EXERCISE AIM:
Given the entries that follow, write out exactly the lines starting at the one containing "Leu102Phe, with the" and ending at the one containing "## Variant 2: Val104Pro", both ends included, and only those.

Records from a dataset:
• • • •

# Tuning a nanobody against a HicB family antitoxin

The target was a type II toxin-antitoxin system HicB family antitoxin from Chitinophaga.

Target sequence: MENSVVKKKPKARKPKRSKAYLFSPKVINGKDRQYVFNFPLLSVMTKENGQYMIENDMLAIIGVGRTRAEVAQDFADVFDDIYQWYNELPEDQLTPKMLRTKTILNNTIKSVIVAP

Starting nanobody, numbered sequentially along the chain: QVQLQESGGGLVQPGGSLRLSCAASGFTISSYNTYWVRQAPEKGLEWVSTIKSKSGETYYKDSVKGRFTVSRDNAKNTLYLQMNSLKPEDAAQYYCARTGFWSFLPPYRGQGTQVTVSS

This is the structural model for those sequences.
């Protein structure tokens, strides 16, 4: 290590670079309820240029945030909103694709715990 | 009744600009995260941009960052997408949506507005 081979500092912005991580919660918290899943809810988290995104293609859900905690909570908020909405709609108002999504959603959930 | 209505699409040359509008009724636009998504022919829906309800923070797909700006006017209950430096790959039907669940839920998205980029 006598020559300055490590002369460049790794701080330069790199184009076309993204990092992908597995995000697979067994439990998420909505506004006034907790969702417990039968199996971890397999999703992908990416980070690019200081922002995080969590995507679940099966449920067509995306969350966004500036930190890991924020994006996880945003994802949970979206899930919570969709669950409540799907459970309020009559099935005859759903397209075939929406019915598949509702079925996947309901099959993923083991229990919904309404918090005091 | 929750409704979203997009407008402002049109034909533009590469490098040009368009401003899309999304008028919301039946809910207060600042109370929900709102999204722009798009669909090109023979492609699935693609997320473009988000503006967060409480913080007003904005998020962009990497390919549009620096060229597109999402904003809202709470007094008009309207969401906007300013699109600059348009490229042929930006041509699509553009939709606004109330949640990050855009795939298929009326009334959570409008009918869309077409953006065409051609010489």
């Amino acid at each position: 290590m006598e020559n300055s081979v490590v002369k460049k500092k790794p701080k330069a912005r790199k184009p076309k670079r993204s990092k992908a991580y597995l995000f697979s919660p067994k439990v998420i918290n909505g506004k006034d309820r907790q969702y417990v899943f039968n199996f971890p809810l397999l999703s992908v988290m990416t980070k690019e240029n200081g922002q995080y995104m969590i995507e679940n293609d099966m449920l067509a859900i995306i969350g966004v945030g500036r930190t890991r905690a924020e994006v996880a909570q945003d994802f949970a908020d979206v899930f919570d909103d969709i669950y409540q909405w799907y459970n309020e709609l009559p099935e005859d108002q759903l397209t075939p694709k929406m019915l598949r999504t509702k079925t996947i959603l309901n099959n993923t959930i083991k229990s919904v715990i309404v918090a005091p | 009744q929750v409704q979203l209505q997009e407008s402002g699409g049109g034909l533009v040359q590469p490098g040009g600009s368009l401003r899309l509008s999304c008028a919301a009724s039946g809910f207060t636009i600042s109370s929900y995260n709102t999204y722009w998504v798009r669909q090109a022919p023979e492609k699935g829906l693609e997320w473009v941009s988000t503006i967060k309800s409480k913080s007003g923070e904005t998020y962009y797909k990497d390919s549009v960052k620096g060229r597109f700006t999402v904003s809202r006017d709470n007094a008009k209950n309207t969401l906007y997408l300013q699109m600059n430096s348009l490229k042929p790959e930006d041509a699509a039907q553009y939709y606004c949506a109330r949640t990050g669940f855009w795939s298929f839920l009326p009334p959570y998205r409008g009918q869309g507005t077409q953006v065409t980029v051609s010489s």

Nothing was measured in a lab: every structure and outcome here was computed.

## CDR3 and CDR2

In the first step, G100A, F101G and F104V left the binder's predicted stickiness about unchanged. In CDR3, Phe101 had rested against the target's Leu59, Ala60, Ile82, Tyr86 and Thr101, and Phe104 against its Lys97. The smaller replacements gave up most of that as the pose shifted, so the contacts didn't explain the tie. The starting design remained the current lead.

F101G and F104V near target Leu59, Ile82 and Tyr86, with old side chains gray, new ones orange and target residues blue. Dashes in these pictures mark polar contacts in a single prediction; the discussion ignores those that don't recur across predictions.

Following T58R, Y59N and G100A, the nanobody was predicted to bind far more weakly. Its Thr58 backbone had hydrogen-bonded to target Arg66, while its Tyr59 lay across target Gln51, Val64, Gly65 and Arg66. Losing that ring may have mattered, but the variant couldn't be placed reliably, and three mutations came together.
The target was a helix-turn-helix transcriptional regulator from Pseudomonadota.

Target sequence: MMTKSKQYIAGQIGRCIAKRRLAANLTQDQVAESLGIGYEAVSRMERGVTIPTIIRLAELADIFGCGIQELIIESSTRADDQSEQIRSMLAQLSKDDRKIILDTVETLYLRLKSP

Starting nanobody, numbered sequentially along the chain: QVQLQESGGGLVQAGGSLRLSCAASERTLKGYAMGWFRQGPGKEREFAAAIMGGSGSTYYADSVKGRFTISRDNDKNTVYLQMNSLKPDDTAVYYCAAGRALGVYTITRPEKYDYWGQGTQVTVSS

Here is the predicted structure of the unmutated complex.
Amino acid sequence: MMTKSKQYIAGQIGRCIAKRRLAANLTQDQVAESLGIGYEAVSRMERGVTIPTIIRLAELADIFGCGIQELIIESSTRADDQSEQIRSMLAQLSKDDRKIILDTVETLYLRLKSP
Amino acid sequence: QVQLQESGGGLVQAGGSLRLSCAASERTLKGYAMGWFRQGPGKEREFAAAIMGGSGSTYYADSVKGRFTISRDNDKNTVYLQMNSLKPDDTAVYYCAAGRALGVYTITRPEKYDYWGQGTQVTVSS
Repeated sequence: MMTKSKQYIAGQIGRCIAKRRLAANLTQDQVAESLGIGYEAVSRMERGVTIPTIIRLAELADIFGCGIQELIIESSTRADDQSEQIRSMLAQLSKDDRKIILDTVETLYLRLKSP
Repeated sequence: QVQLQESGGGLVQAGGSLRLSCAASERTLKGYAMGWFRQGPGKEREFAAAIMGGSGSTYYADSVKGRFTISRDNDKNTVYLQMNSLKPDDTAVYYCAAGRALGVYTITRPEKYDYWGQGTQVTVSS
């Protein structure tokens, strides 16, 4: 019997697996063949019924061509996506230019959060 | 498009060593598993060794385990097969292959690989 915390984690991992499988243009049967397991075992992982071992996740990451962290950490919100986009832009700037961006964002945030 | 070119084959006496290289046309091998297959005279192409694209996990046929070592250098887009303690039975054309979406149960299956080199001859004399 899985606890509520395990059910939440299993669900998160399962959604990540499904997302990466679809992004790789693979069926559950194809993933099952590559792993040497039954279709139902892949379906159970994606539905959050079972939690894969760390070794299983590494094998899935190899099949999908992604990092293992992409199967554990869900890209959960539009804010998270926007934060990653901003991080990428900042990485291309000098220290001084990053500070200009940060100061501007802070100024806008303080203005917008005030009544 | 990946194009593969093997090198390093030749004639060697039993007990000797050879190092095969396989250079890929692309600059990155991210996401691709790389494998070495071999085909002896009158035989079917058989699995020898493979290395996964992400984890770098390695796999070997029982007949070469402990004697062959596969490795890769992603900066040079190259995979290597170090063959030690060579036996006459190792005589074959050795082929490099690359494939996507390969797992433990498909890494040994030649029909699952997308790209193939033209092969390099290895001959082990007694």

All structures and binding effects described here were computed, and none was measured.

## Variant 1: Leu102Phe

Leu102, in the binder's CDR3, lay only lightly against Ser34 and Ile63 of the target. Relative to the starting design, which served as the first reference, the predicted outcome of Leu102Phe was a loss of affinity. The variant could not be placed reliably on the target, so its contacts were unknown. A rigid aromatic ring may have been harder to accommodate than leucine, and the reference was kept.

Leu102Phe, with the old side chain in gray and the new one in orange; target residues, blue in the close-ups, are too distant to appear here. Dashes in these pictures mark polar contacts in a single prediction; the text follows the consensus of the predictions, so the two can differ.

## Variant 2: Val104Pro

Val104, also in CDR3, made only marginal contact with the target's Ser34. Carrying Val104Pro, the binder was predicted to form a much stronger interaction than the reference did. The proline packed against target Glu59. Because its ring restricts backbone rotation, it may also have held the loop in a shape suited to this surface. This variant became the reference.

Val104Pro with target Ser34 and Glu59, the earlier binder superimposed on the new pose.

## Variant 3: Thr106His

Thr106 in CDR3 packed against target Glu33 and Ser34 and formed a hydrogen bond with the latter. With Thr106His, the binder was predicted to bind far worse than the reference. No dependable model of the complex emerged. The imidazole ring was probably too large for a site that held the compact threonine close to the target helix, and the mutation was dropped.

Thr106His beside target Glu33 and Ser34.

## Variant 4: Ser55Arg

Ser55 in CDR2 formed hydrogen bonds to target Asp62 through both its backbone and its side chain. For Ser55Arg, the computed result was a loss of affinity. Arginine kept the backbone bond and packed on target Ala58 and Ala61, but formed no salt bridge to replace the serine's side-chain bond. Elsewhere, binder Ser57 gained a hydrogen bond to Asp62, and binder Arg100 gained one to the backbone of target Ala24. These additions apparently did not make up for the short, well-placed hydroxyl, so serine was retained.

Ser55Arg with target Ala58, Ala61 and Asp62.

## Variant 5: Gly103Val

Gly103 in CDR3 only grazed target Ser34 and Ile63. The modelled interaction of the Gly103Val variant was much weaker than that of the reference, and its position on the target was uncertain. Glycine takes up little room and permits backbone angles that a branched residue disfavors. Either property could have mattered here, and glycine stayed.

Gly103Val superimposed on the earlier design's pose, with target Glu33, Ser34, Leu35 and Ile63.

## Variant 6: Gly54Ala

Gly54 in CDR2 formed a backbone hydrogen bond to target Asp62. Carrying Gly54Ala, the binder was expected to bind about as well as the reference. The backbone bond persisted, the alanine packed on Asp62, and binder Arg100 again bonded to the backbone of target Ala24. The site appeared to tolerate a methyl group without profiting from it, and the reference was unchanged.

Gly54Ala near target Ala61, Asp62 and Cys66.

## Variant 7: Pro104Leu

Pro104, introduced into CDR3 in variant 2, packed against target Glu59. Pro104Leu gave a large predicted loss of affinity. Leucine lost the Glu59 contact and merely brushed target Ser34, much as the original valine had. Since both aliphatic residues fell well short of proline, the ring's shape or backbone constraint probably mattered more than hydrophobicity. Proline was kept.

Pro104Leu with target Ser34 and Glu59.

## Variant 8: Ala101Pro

• • • •

THE COMPLETED TASK:
Leu102Phe, with the old side chain in gray and the new one in orange; target residues, blue in the close-ups, are too distant to appear here. Dashes in these pictures mark polar contacts in a single prediction; the text follows the consensus of the predictions, so the two can differ.

## Variant 2: Val104Pro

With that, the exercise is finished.